1187’s history is that Wyeast had 1187 Ringwood Ale and also 1742 Swedish Porter. 1742 was from the famed Carnegie Porter (Pripp’s). Kris even says that in his chart. But then when Wyeast sequenced 1187 and 1742, it turned out they are the same, and Wyeast ended up discontinuing 1742. It’s not surprising that the same strain ended up in Ringwood and in the Carnegie brewery, because yeast lending and trading was common in the British Isles, and the entrepreneur who owned Carnegie (David Carnegie) was back and forth between Scotland and Sweden.

If you read the yeast specs, it’s clear that the performance specs are quire different. White Labs admits that WLP005 is adapted for conical fermentation. Meanwhile, 1187 is the yeast that brewpubs in the 1980s and 1990s loved for its legendary speed (fermentation kinetics and clearing) and expressive ale character, and it doesn’t take much experimentation to realize it does in open fermentation and would likely do poorly in conicals.

1178/WLP028 - maybe this one is a bit closer call. Doubtless they both came from McEwan’s. It just seems based on fermentation performance and flavor profile that for whatever reason, selection of individuals for the master culture, drift, or something else, these are nowhere near identical strains. 1178 is adapted to very cold fermentation, can ferment (slowly) at even lager fermentation temps (50-55°C), and from what I’ve heard it seems more closely adapted to what modern Scottish breweries are doing. WLP028, on the other hand, won’t ferment as cool and is not as clean at any temperature. The other interesting thing is that 1178 is a great IPA yeast and plays well with hops, while WLP028 seems to diminish hop character (maybe due to flocculation characteristics). Anyway, this is a tougher call to claim the two strains are completely differentiated – but they’ve certainly drifted apart quite a bit.

Anyway, I appreciate your keeping the chart up to day. Cheers!

I might as well set this here, since someone on another forum asked for it.  Yes, I’ve been maintaining my list regularly, but hadn’t published an updated version since January… until now I suppose. Here’s the latest including what little I know about the newest studies just came out this month:

https://drive.google.com/file/d/14zvCCukT0xiTN2sWtTNa3ptHlBaPstRa/view?usp=sharing

OR

(pick the Google version you prefer)

Primary references for the newest updates found here – I believe we might have already had an AHA thread here on it as well, and if not, well now we do:

Interestingly, 1187 Ringwood is most likely a pastorianus strain.  Nobody saw that one coming!  And so is WLP029 Kolsch.  That one makes more sense.  And WLP838 lager might be a cerevisiae strain!?  Yikes.  etc.
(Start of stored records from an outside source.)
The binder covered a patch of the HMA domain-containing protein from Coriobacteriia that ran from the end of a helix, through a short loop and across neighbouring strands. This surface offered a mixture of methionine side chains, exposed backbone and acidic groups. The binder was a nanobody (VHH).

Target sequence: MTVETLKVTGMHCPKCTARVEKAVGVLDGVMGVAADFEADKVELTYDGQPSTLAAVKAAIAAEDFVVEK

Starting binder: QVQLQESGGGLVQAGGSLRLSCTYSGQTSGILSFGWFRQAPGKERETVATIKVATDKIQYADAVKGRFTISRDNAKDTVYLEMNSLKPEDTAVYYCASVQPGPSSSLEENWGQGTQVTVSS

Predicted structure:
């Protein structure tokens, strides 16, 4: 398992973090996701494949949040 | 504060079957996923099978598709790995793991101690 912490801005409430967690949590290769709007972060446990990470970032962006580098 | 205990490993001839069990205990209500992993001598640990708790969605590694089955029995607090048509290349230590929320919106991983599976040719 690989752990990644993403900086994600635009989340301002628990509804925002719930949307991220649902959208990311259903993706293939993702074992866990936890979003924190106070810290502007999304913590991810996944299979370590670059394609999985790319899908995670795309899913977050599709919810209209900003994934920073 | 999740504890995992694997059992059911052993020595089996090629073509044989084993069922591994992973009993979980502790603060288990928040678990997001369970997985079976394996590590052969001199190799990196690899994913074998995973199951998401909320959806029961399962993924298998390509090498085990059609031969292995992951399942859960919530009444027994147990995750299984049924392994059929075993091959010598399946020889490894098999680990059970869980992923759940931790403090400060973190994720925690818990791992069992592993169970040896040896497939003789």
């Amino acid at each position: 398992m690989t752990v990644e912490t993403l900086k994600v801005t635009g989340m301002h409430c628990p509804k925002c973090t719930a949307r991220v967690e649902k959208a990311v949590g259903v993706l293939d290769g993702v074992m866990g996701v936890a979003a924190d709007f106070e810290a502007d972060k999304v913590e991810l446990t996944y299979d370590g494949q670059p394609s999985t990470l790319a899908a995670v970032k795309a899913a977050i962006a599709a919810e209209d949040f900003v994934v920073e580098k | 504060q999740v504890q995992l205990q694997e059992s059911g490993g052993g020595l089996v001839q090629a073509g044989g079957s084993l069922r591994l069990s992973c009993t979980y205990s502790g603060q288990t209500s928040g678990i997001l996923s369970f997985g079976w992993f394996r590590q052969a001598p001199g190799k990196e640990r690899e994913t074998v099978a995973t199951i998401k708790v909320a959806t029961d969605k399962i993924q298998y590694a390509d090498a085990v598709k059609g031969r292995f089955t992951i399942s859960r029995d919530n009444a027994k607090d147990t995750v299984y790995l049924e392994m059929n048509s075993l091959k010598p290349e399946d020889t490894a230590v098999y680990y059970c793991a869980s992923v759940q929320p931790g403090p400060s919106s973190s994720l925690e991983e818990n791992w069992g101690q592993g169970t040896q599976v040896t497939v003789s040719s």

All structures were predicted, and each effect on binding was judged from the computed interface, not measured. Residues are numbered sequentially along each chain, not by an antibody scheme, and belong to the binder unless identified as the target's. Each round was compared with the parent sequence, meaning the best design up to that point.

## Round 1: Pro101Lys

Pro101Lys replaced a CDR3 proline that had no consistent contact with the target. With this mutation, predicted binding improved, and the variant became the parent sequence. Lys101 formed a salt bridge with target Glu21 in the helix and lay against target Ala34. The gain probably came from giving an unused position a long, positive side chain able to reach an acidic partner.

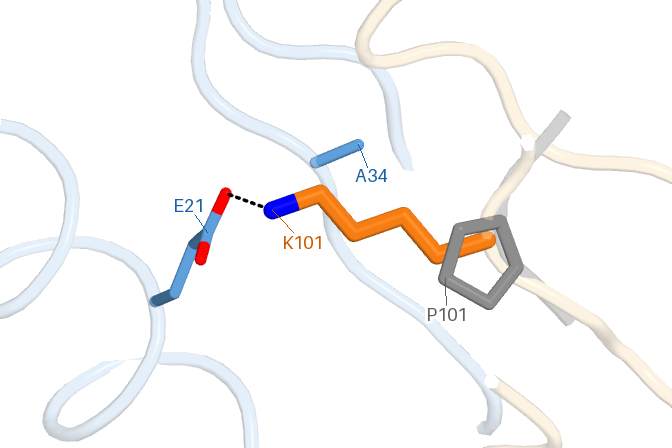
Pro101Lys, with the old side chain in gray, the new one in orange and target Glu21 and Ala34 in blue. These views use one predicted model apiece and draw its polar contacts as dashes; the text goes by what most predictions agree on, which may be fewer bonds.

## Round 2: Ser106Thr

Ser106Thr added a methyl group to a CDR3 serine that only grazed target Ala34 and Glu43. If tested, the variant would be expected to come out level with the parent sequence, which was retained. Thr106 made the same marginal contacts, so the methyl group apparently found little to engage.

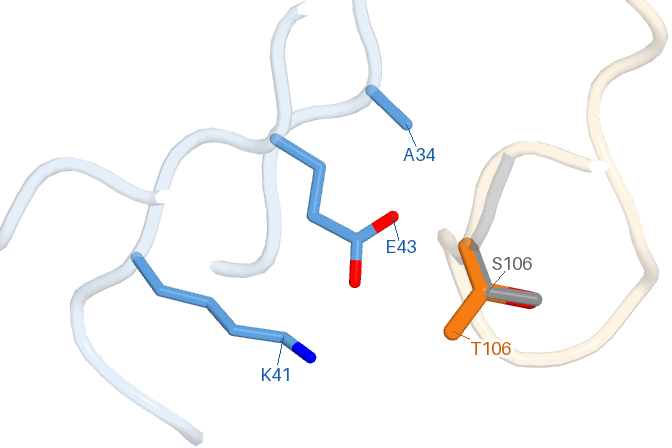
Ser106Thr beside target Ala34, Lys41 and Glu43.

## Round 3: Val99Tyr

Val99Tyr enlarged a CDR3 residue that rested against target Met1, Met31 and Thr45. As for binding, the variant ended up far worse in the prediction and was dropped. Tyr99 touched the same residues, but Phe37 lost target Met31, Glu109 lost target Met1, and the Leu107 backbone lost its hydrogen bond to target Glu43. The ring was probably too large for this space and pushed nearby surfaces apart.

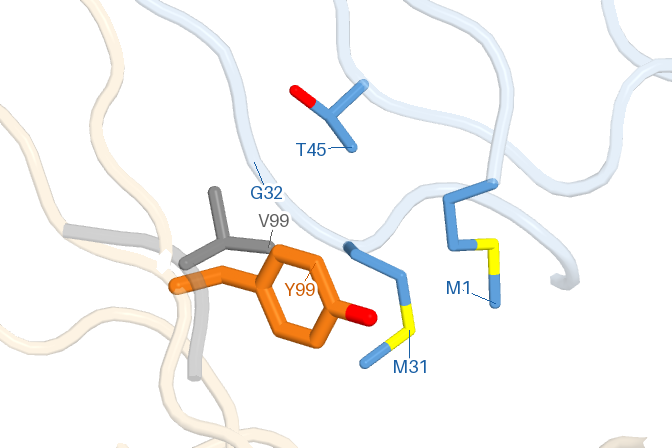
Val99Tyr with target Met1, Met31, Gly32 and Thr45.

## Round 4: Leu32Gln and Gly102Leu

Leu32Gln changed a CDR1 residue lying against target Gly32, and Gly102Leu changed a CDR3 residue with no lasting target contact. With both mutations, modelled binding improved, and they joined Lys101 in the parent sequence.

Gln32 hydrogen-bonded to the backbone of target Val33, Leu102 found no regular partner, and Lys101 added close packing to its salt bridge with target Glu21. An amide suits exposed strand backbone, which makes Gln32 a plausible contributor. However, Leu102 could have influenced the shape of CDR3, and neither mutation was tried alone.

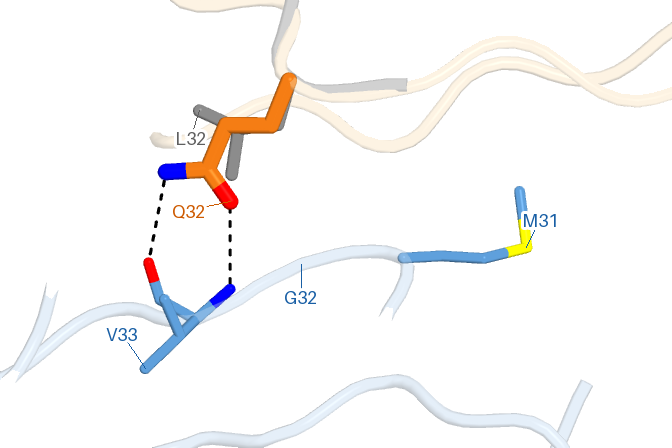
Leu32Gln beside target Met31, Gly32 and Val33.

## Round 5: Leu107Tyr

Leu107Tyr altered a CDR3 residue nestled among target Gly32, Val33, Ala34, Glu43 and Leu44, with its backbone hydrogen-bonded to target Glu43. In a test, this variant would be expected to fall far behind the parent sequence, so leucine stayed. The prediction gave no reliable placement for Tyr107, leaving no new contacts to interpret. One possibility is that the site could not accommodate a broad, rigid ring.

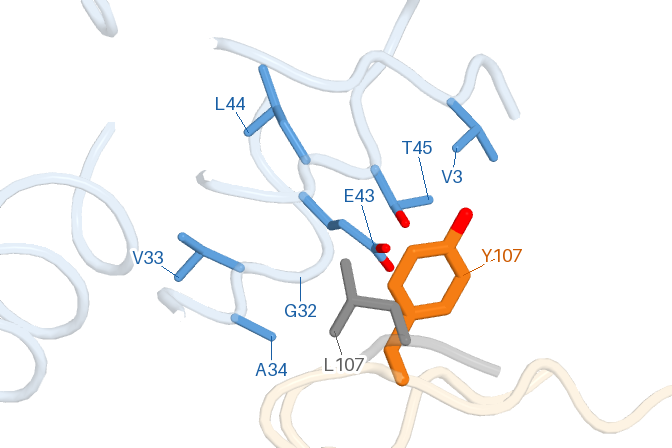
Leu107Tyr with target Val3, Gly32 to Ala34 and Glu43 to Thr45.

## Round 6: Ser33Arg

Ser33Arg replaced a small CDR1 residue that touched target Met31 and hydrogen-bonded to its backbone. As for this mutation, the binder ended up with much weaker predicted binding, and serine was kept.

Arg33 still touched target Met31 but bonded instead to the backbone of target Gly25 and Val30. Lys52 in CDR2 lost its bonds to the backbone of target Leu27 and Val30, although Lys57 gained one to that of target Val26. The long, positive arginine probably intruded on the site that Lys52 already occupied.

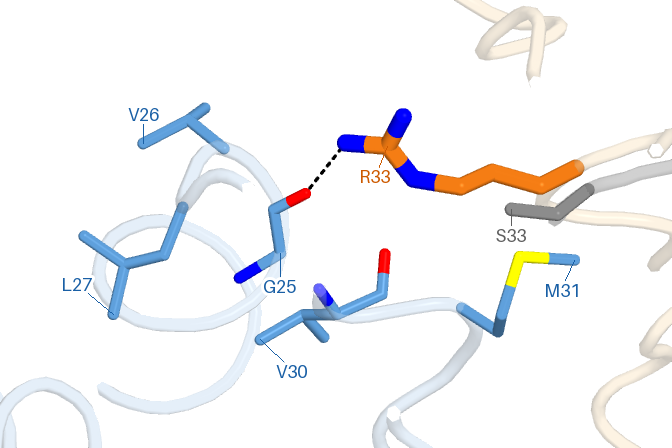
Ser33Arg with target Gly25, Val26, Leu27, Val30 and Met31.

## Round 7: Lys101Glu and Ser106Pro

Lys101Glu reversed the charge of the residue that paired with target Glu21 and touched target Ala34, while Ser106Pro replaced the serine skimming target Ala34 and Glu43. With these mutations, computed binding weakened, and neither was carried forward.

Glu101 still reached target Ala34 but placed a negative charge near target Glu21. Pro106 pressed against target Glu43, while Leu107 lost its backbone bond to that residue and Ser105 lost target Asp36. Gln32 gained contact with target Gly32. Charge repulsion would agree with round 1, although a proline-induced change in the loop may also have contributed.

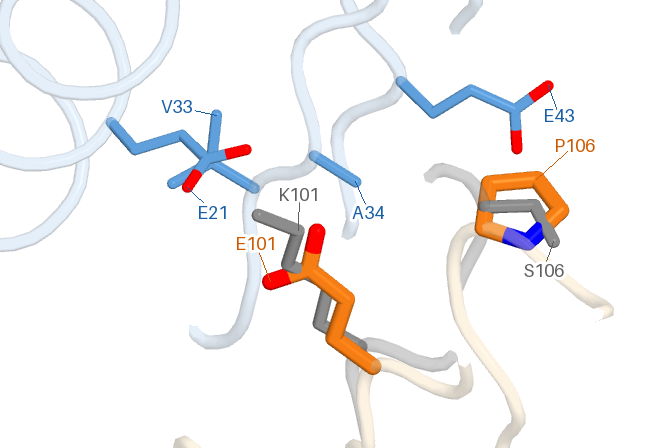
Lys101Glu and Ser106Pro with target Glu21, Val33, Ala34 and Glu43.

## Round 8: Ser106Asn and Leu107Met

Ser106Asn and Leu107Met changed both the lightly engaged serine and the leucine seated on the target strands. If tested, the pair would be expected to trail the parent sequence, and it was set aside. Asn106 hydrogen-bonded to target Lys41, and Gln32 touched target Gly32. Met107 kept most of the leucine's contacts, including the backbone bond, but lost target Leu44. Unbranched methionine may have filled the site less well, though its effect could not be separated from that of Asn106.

My spreadsheet is compiled mainly for my own personal gratification. I don’t blog, don’t have a website, don’t really care what people think of it. But if it can help anybody out, please enjoy and feel free to share. :slight_smile:

Cheers all.

Thanks for keeping it updated, Dave!  I think you’ll be kinda busy here in the next few months…

Kudos, Dave!  You have done an immense amount of work to create this yeast chart.  Thank you for that!